Stored data entries
[Start of section]
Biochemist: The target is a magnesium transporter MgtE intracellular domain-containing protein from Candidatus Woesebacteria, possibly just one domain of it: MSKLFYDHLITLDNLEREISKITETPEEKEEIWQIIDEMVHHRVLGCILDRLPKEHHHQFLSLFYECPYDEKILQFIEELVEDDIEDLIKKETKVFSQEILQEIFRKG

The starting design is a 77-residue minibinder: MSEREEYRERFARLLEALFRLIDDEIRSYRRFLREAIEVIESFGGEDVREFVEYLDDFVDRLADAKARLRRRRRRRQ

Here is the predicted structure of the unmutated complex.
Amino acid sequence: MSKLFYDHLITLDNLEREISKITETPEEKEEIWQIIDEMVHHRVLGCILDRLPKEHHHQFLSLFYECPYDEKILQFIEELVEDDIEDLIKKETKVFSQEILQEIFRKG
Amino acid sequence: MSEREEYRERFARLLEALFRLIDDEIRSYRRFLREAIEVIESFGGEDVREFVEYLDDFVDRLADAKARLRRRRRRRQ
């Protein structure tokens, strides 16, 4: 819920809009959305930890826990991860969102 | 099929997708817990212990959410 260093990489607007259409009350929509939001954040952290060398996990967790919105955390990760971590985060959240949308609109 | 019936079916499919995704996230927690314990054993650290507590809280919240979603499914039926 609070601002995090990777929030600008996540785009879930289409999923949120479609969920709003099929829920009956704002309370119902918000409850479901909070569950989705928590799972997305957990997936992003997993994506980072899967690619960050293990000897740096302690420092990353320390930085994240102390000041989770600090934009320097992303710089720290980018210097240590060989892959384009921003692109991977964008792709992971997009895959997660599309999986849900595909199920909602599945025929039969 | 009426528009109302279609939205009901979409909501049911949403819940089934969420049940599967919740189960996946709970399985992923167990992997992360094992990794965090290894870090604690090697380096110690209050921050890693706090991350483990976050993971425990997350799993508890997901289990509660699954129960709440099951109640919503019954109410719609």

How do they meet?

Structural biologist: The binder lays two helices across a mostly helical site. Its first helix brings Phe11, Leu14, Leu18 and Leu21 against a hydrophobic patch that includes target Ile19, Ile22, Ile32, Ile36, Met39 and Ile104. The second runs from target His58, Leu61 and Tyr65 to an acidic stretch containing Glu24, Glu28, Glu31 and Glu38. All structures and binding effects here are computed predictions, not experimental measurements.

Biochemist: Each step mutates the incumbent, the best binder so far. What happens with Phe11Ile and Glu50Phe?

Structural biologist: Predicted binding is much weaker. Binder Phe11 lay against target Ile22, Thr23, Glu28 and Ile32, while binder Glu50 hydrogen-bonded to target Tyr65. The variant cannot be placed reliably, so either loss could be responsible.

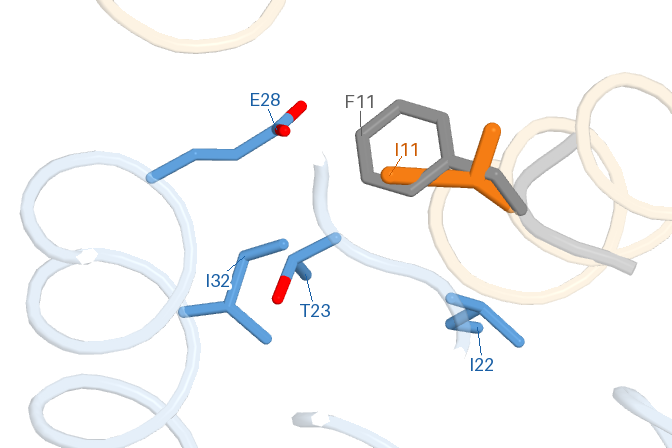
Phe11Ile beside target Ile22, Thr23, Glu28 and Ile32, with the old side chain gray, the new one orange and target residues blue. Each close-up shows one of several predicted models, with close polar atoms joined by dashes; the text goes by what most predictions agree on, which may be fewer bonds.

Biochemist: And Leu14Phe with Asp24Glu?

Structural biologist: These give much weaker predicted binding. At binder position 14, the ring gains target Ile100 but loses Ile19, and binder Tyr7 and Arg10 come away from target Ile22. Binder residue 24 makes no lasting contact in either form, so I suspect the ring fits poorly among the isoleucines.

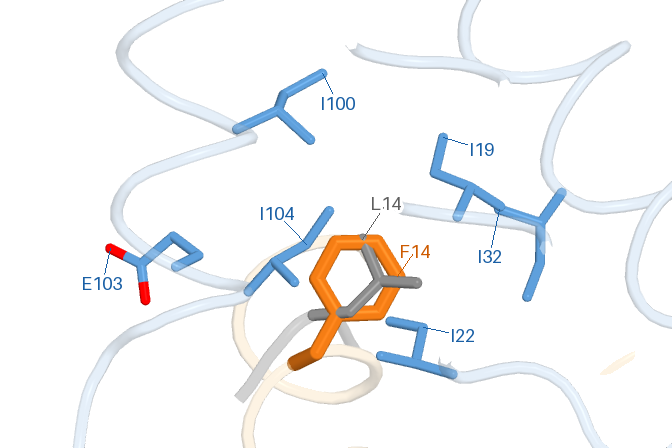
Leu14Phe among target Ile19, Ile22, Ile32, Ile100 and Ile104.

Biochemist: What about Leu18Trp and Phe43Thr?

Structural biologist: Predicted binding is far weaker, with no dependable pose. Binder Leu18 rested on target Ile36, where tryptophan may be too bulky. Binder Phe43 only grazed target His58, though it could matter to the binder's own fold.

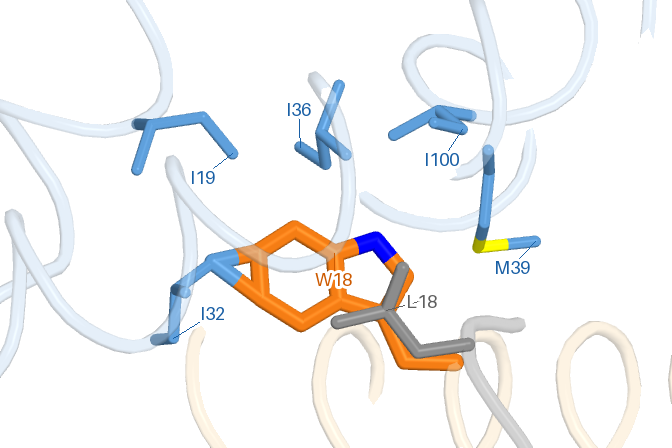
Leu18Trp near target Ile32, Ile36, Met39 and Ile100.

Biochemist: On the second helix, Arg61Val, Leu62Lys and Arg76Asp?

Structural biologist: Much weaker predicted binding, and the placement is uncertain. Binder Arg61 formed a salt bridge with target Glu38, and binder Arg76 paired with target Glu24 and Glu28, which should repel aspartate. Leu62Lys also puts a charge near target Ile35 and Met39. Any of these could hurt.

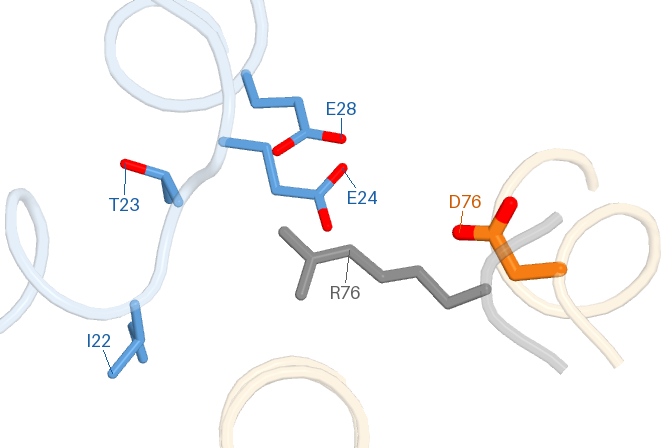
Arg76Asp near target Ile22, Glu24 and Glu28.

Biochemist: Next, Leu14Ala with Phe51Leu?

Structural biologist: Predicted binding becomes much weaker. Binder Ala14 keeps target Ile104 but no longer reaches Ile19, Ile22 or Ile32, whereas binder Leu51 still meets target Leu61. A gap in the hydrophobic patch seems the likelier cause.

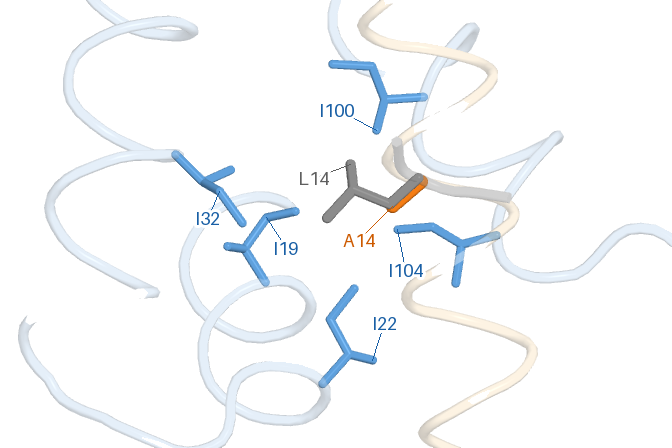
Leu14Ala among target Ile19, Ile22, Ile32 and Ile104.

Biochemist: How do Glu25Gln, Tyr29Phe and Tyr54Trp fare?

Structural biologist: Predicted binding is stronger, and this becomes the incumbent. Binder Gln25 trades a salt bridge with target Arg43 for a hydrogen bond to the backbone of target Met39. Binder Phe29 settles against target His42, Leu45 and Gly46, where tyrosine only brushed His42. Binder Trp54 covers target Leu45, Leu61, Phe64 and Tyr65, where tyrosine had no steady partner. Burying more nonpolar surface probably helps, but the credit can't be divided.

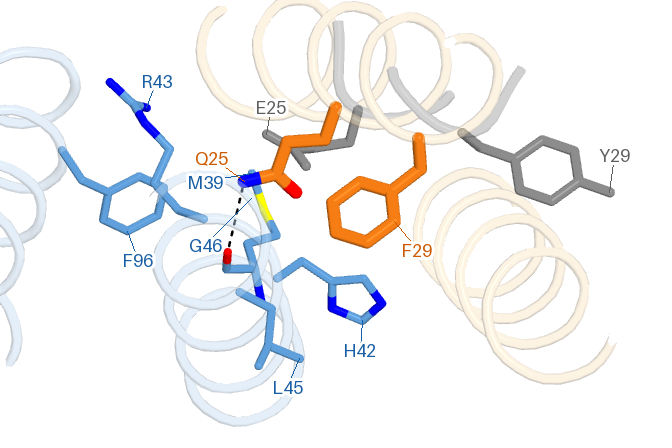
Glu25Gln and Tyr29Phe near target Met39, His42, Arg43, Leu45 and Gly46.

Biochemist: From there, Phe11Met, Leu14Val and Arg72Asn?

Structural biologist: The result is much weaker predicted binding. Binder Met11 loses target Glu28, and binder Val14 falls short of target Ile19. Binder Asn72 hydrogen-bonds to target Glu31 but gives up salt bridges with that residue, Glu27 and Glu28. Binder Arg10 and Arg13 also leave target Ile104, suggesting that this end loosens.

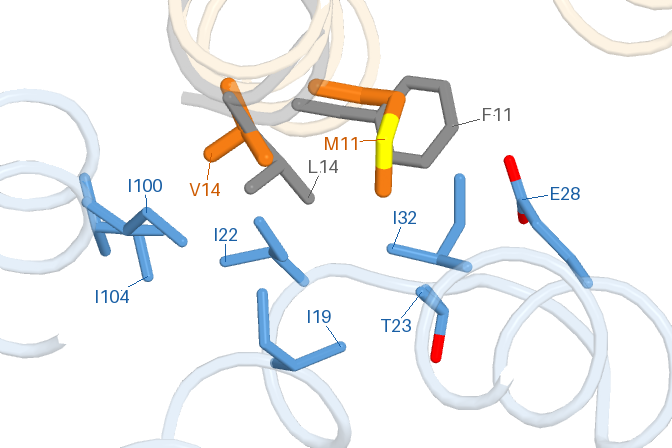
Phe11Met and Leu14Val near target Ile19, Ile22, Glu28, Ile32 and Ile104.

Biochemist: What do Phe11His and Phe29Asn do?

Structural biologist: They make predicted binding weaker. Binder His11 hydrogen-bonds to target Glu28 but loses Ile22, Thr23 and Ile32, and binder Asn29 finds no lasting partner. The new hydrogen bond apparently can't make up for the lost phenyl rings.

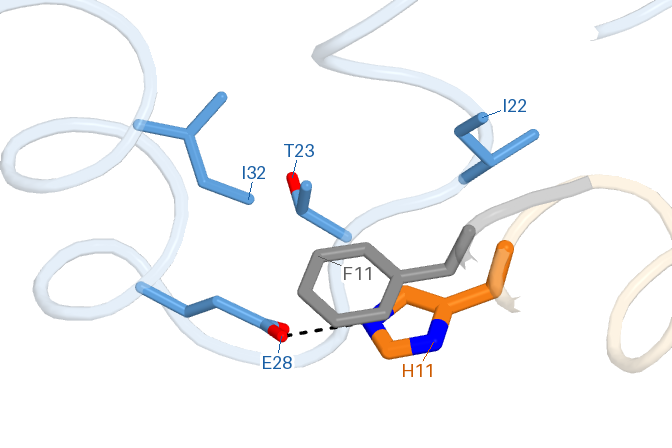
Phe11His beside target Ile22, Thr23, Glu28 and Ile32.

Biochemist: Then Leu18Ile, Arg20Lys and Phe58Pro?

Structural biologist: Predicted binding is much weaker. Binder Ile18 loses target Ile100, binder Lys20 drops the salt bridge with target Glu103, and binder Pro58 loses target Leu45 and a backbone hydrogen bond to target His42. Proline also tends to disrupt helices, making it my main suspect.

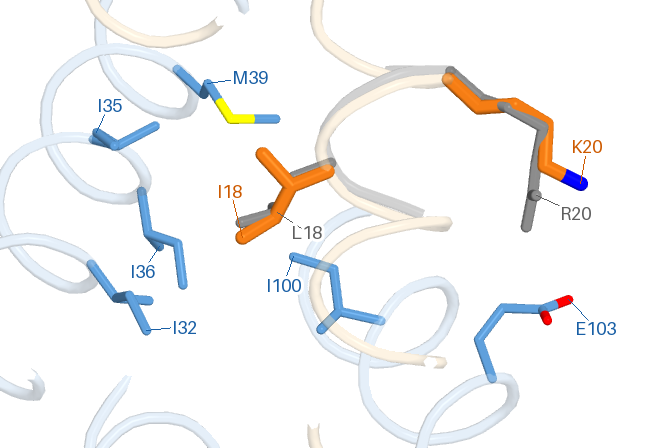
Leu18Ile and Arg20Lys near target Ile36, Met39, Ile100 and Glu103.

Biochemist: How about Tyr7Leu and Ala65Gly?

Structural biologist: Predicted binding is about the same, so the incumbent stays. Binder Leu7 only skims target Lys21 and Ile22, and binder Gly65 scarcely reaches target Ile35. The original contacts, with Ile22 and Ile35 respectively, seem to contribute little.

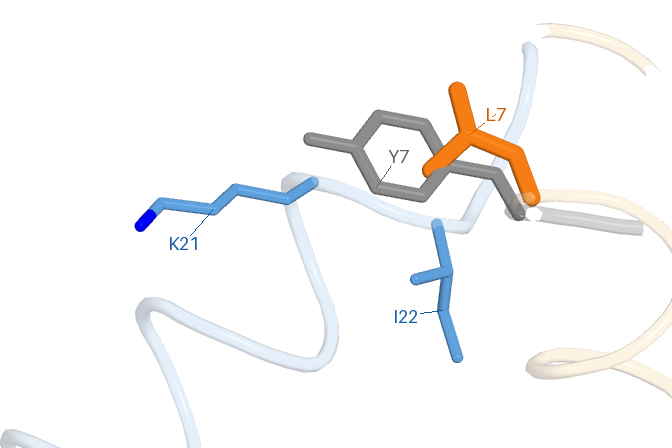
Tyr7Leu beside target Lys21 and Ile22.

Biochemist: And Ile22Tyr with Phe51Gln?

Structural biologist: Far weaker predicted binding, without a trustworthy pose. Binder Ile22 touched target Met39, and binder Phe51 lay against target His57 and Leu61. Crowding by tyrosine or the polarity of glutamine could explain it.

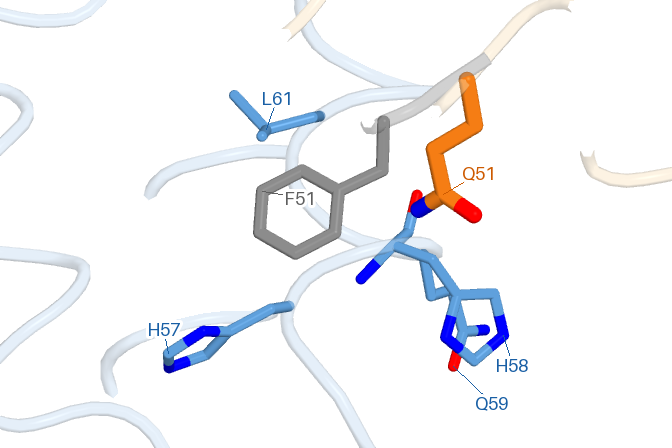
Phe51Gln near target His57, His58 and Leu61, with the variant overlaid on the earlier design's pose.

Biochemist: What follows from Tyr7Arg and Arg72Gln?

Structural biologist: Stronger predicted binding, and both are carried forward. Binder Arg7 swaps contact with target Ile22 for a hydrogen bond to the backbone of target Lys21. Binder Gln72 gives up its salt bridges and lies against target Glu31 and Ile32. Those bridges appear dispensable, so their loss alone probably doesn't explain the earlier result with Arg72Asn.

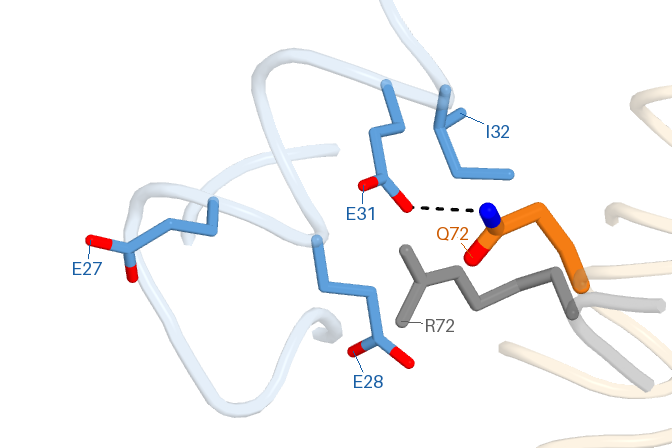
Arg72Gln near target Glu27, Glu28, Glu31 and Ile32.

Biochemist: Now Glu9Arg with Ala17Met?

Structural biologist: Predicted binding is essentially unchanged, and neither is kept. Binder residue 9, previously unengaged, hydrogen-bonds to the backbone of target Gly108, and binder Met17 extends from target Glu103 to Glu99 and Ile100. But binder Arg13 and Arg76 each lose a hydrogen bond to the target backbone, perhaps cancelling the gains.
[End of section]
→ **Activity**: After locating the line containing "Leu18Trp near target" in the entries above, return it and every line after it exactly, ending at the line containing "Biochemist: From there, Phe11Met, Leu14Val", without pictures.

→ **Exercise response**:
Leu18Trp near target Ile32, Ile36, Met39 and Ile100.

Biochemist: On the second helix, Arg61Val, Leu62Lys and Arg76Asp?

Structural biologist: Much weaker predicted binding, and the placement is uncertain. Binder Arg61 formed a salt bridge with target Glu38, and binder Arg76 paired with target Glu24 and Glu28, which should repel aspartate. Leu62Lys also puts a charge near target Ile35 and Met39. Any of these could hurt.

Arg76Asp near target Ile22, Glu24 and Glu28.

Biochemist: Next, Leu14Ala with Phe51Leu?

Structural biologist: Predicted binding becomes much weaker. Binder Ala14 keeps target Ile104 but no longer reaches Ile19, Ile22 or Ile32, whereas binder Leu51 still meets target Leu61. A gap in the hydrophobic patch seems the likelier cause.

Leu14Ala among target Ile19, Ile22, Ile32 and Ile104.

Biochemist: How do Glu25Gln, Tyr29Phe and Tyr54Trp fare?

Structural biologist: Predicted binding is stronger, and this becomes the incumbent. Binder Gln25 trades a salt bridge with target Arg43 for a hydrogen bond to the backbone of target Met39. Binder Phe29 settles against target His42, Leu45 and Gly46, where tyrosine only brushed His42. Binder Trp54 covers target Leu45, Leu61, Phe64 and Tyr65, where tyrosine had no steady partner. Burying more nonpolar surface probably helps, but the credit can't be divided.

Glu25Gln and Tyr29Phe near target Met39, His42, Arg43, Leu45 and Gly46.

Biochemist: From there, Phe11Met, Leu14Val and Arg72Asn?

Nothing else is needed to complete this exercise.